Pre-workouts are sports supplements that consist of a mix of nutrients. These substances are usually composed in a handy powder form with which you can make your own shakes. It ensures that you experience an energy boost before you start a workout that motivates you to go hard again in the gym. As the name suggests, you take a pre-workout before you start training, so that your body and muscles have sufficient amounts of all important substances during the training. It sounds nice, but how does that actually work?
In order to find out what the effectiveness of pre-workout supplements is and what exactly it does in the human body, it is important to analyze the different active substances that a pre-workout contains. Pre-workouts often contain multiple ingredients that can vary by product and brand. However, there are a number of substances that are common in most pre-workouts. Therefore, those common ingredients will in any case be discussed.
The effectiveness of caffeine has been proven by scientific research. It provides a less tired feeling and more strength and endurance in the muscles. It gives both endurance athletes and strength athletes that extra push when it comes to delivering top performance. Despite the fact that you only experience that boost of caffeine for half an hour or an hour, the substance remains in the body for a long time, so you can also benefit from it for a long time. On the other hand, some caution is advised if you are sensitive to caffeine, or if you often exercise later in the day. If you take a pre-workout in the late afternoon, you may not be able to sleep well because there is still caffeine in your system.

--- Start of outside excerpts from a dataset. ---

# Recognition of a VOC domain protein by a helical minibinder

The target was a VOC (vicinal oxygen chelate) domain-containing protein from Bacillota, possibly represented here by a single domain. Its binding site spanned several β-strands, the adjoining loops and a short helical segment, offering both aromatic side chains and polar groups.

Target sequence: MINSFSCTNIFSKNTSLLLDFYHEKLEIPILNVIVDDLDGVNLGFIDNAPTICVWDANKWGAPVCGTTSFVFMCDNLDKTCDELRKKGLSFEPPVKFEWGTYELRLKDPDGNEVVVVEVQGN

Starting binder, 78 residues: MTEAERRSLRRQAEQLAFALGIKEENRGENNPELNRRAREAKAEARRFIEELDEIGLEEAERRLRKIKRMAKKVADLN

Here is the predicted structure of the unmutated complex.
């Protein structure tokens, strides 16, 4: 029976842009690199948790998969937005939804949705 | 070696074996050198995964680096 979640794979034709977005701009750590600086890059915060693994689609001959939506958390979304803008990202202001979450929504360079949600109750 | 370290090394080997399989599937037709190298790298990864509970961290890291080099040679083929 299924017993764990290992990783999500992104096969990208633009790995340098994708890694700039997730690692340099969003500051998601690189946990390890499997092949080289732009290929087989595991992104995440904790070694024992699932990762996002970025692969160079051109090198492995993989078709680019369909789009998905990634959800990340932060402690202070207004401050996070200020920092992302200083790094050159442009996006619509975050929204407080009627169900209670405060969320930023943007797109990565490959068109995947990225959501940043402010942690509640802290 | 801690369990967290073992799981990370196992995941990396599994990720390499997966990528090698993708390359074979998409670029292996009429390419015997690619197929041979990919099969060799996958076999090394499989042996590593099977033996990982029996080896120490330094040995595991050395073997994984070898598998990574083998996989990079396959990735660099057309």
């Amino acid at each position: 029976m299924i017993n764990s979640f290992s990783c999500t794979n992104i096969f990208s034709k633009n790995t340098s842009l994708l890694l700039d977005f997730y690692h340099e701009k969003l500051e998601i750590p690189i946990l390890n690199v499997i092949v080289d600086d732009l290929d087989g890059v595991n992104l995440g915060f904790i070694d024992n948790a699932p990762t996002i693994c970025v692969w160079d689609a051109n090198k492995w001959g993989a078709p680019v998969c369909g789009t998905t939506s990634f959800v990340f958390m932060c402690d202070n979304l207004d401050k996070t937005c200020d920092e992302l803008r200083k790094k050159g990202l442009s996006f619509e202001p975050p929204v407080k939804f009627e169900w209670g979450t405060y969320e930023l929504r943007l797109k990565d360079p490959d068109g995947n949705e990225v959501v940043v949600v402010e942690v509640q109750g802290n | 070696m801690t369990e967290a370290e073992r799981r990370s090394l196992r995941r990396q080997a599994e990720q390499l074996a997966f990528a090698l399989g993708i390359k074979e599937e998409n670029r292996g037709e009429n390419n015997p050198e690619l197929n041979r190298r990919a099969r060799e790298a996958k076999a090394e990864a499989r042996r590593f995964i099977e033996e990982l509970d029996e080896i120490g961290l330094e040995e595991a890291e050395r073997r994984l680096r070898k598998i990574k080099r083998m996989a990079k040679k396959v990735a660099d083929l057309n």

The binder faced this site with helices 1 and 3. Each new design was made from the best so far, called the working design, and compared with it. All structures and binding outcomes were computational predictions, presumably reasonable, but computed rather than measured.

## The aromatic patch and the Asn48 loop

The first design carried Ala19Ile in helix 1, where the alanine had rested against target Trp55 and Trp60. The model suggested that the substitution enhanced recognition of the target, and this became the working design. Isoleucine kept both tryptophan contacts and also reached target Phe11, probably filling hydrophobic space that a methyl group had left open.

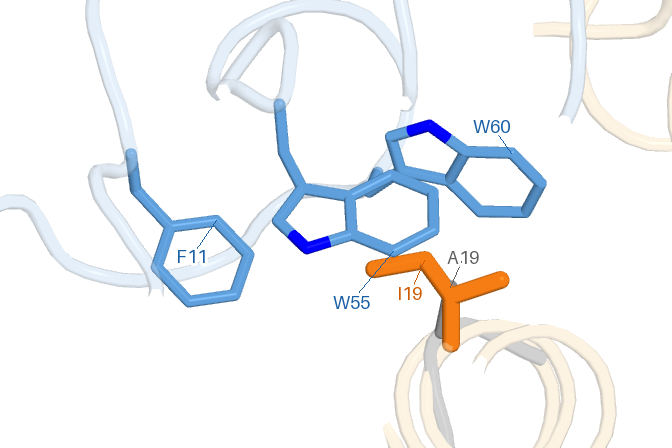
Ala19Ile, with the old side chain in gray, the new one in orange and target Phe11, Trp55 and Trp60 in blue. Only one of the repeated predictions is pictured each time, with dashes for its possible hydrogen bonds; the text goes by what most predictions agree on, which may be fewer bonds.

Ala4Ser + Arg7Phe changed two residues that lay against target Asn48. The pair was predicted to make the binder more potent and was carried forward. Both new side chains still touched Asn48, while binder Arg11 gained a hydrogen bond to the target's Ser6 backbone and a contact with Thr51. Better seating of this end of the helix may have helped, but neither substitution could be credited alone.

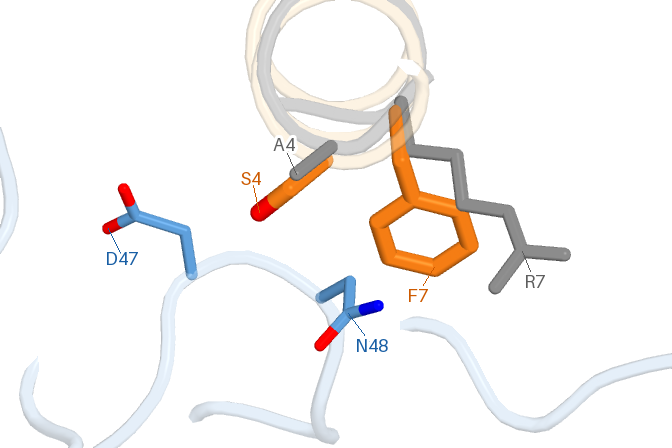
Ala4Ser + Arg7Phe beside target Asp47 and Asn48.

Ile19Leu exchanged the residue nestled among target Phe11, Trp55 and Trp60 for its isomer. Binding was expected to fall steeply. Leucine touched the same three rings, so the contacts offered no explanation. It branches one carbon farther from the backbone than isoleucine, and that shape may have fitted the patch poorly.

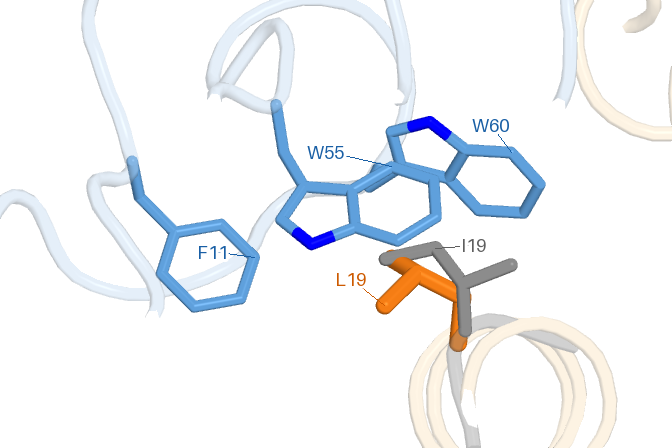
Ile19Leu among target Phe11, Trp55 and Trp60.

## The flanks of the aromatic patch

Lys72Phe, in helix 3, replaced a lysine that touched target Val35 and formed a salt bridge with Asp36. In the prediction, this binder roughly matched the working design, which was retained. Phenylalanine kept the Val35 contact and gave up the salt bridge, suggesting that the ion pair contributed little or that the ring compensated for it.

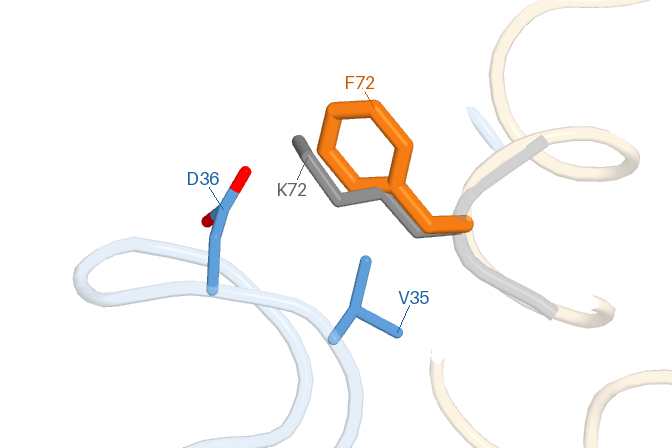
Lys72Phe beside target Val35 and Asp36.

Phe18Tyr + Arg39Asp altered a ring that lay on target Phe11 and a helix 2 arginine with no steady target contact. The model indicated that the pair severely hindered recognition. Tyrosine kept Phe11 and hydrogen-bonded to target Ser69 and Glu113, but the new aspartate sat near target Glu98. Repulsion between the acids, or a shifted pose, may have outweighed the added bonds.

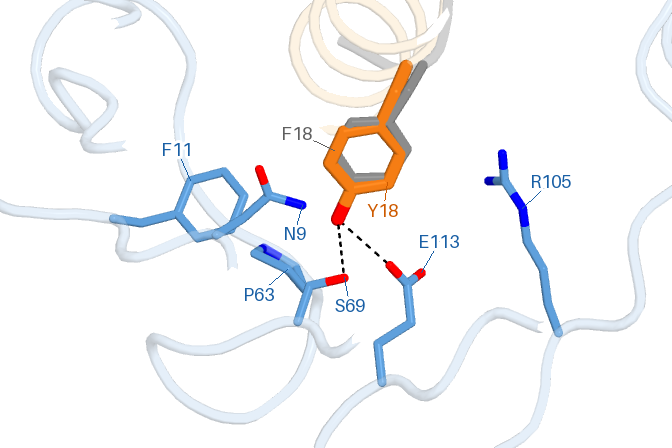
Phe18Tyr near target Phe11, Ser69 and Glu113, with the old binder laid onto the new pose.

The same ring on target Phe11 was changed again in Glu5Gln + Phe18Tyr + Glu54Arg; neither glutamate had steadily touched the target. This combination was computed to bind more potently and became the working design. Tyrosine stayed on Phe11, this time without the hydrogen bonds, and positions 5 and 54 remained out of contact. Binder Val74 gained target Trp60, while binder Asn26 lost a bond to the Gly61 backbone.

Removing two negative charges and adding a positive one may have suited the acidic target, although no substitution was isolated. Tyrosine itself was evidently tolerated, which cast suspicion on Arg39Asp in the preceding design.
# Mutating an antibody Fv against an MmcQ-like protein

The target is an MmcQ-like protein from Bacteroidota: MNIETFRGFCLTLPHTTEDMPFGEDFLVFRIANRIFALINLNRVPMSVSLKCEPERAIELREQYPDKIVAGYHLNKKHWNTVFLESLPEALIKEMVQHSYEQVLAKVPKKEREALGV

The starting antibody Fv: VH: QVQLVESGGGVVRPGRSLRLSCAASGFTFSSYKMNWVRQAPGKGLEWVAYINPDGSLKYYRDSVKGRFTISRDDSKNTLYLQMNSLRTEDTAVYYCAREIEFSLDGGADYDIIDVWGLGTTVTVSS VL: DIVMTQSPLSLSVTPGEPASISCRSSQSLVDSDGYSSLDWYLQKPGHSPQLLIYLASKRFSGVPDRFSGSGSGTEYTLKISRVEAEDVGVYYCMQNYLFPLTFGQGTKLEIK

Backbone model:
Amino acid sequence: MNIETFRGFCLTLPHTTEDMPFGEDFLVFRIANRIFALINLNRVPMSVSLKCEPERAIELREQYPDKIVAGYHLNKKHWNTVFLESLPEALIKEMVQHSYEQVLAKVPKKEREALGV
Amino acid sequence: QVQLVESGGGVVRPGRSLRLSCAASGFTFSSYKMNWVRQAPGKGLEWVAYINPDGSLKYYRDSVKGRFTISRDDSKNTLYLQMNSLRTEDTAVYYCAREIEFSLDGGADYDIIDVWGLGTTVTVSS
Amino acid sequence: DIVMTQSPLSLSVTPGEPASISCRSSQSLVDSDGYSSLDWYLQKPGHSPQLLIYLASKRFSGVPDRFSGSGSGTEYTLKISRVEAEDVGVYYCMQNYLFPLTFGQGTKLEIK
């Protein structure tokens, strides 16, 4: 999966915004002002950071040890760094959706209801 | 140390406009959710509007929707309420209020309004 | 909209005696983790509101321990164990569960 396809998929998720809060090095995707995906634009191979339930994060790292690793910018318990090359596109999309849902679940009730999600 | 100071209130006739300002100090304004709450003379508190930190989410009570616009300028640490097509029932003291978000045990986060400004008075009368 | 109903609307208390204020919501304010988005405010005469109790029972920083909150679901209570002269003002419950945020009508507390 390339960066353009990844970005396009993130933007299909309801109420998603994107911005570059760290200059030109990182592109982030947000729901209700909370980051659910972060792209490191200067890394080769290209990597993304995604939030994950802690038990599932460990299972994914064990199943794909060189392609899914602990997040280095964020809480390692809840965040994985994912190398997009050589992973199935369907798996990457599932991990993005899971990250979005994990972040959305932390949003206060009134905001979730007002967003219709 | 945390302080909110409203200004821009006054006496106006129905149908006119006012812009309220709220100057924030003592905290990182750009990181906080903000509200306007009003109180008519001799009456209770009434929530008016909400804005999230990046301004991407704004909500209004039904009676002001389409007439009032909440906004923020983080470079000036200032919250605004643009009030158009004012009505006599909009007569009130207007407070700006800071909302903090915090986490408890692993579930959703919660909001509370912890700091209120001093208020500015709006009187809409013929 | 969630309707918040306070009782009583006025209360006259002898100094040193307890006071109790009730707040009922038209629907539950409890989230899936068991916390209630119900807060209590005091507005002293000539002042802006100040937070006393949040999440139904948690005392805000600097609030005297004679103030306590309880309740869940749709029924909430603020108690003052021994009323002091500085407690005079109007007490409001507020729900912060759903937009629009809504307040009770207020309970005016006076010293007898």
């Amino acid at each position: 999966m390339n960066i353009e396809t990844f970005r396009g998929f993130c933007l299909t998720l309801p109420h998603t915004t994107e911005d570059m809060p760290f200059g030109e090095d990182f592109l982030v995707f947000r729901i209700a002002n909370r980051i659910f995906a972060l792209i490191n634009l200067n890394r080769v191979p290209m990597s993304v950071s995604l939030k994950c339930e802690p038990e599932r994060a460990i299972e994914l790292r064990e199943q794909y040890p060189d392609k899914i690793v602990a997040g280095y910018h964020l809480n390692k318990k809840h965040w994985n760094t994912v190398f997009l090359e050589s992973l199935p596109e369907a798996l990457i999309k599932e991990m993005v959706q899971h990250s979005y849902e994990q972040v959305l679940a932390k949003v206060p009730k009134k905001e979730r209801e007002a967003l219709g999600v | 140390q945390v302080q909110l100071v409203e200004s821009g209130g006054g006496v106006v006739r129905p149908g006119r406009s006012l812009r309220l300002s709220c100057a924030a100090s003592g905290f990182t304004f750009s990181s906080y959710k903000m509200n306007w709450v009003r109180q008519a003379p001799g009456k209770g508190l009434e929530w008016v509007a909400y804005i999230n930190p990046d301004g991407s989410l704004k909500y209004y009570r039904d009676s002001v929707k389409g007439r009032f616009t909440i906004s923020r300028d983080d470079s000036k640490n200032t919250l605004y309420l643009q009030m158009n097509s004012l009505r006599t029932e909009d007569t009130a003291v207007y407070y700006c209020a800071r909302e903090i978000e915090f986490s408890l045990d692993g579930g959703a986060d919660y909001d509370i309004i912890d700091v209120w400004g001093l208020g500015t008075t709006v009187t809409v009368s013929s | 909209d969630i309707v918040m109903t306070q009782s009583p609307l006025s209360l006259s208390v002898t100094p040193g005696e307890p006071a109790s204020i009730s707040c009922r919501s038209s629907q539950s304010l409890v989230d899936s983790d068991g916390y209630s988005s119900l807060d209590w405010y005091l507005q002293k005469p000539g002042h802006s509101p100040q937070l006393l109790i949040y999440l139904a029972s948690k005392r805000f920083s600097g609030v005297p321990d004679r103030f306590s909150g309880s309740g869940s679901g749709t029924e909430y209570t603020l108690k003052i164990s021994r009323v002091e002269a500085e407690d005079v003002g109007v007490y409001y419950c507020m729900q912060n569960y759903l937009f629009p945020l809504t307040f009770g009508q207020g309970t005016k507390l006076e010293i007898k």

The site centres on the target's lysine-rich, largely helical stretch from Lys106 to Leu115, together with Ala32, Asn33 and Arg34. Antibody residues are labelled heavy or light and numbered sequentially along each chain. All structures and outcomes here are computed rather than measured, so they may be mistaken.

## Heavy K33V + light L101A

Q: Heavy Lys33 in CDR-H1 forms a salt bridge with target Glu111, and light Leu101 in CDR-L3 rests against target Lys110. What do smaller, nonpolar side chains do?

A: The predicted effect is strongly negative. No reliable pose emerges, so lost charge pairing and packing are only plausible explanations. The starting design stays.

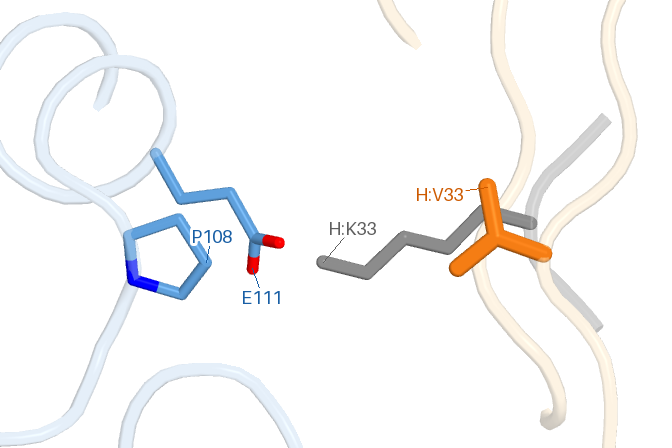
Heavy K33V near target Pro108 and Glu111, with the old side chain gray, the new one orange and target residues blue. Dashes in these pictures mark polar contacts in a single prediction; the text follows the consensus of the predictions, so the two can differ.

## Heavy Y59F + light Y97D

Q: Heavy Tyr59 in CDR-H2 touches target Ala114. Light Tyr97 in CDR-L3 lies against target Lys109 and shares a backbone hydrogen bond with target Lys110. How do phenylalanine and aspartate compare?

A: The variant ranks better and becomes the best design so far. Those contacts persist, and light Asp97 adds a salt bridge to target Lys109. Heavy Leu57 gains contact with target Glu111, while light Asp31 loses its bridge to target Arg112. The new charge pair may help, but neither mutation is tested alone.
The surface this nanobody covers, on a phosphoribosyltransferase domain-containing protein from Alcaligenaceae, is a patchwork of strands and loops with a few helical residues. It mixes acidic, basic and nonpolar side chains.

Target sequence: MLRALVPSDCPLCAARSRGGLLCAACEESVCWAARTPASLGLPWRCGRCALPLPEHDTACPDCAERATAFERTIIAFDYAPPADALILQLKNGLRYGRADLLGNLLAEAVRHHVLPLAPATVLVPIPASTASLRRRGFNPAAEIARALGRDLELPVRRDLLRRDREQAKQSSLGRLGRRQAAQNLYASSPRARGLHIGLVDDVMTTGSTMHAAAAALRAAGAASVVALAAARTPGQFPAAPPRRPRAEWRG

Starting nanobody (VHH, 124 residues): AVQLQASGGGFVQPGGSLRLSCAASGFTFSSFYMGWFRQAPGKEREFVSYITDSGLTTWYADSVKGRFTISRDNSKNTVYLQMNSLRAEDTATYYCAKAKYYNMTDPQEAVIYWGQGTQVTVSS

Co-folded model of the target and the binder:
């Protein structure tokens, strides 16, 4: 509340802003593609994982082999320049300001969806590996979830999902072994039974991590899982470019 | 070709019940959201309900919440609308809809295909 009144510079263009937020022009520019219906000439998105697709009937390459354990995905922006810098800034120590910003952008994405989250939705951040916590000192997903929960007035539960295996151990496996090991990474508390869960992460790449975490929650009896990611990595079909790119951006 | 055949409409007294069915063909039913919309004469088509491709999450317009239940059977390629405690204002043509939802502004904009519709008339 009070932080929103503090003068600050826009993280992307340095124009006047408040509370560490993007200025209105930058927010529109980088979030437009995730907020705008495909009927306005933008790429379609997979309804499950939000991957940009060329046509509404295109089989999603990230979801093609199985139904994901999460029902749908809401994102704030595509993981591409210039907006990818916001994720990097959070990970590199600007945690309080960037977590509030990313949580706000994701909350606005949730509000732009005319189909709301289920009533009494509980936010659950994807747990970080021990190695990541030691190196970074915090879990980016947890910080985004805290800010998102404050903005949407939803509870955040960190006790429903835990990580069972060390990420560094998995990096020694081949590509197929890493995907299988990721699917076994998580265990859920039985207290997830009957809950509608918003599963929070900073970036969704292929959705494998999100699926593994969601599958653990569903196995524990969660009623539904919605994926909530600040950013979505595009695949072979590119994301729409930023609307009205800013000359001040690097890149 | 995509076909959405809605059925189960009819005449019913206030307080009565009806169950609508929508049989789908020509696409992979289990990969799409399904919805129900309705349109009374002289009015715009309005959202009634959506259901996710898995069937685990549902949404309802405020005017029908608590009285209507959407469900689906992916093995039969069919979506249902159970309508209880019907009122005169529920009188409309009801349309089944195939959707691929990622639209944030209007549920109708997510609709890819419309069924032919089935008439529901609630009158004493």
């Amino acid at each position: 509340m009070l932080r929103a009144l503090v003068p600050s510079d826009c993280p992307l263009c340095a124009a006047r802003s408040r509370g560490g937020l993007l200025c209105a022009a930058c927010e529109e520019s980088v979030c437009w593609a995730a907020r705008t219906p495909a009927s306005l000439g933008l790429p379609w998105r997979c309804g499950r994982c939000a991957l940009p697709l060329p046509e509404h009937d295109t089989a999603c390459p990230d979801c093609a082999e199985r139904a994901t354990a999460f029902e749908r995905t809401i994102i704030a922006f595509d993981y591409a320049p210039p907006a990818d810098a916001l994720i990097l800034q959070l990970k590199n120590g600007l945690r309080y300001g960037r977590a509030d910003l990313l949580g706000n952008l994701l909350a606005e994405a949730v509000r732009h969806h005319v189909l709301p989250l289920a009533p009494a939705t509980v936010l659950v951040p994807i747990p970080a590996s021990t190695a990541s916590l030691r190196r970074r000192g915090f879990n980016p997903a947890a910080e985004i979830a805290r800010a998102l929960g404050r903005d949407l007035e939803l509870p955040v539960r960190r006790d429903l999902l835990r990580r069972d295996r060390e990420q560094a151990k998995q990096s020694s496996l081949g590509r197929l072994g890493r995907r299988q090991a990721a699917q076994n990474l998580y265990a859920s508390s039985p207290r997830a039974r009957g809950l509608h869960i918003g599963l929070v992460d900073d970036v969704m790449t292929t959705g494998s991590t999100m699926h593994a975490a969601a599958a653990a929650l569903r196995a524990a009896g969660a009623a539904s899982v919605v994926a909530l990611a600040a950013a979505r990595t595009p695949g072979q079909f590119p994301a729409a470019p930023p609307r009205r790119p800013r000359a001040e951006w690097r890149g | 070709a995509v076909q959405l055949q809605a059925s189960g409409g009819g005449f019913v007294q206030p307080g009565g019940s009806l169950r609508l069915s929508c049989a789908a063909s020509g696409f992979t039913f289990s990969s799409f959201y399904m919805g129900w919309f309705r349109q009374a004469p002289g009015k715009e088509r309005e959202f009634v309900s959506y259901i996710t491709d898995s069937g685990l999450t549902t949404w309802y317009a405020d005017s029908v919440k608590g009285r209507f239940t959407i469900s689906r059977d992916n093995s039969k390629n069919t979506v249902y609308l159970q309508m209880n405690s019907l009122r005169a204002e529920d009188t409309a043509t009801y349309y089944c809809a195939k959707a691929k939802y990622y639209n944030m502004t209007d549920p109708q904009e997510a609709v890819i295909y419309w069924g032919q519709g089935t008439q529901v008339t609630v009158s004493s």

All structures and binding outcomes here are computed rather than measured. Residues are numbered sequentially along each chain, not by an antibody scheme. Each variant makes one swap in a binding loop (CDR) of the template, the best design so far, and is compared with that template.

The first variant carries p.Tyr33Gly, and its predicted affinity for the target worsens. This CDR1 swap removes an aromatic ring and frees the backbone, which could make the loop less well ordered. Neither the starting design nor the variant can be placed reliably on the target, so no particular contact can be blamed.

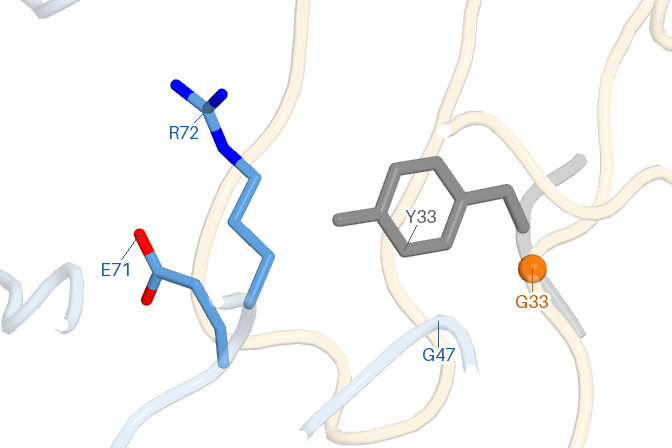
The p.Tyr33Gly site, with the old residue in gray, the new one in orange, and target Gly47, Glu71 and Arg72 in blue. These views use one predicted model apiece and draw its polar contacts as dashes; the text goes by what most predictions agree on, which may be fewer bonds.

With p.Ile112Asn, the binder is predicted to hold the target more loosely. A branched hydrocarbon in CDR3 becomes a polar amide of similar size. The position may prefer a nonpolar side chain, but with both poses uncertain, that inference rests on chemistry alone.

Creatine has also been shown to be effective in various scientific studies. It has the function of energy transporter in the muscles. In addition, it ensures an adequate supply of the real fuel of the muscles, adenosine triphosphate (ATP). Creatine is a substance produced by the body that the body produces to a limited extent. Animal foods contain this substance, especially meat and fish. Creatine supplementation through a pre-workout therefore ensures higher creatine stores in the muscles. This allows you to do more explosive physical exercises for a longer period of time. You stimulate your muscles more, which in the long term results in more muscle mass and better performance.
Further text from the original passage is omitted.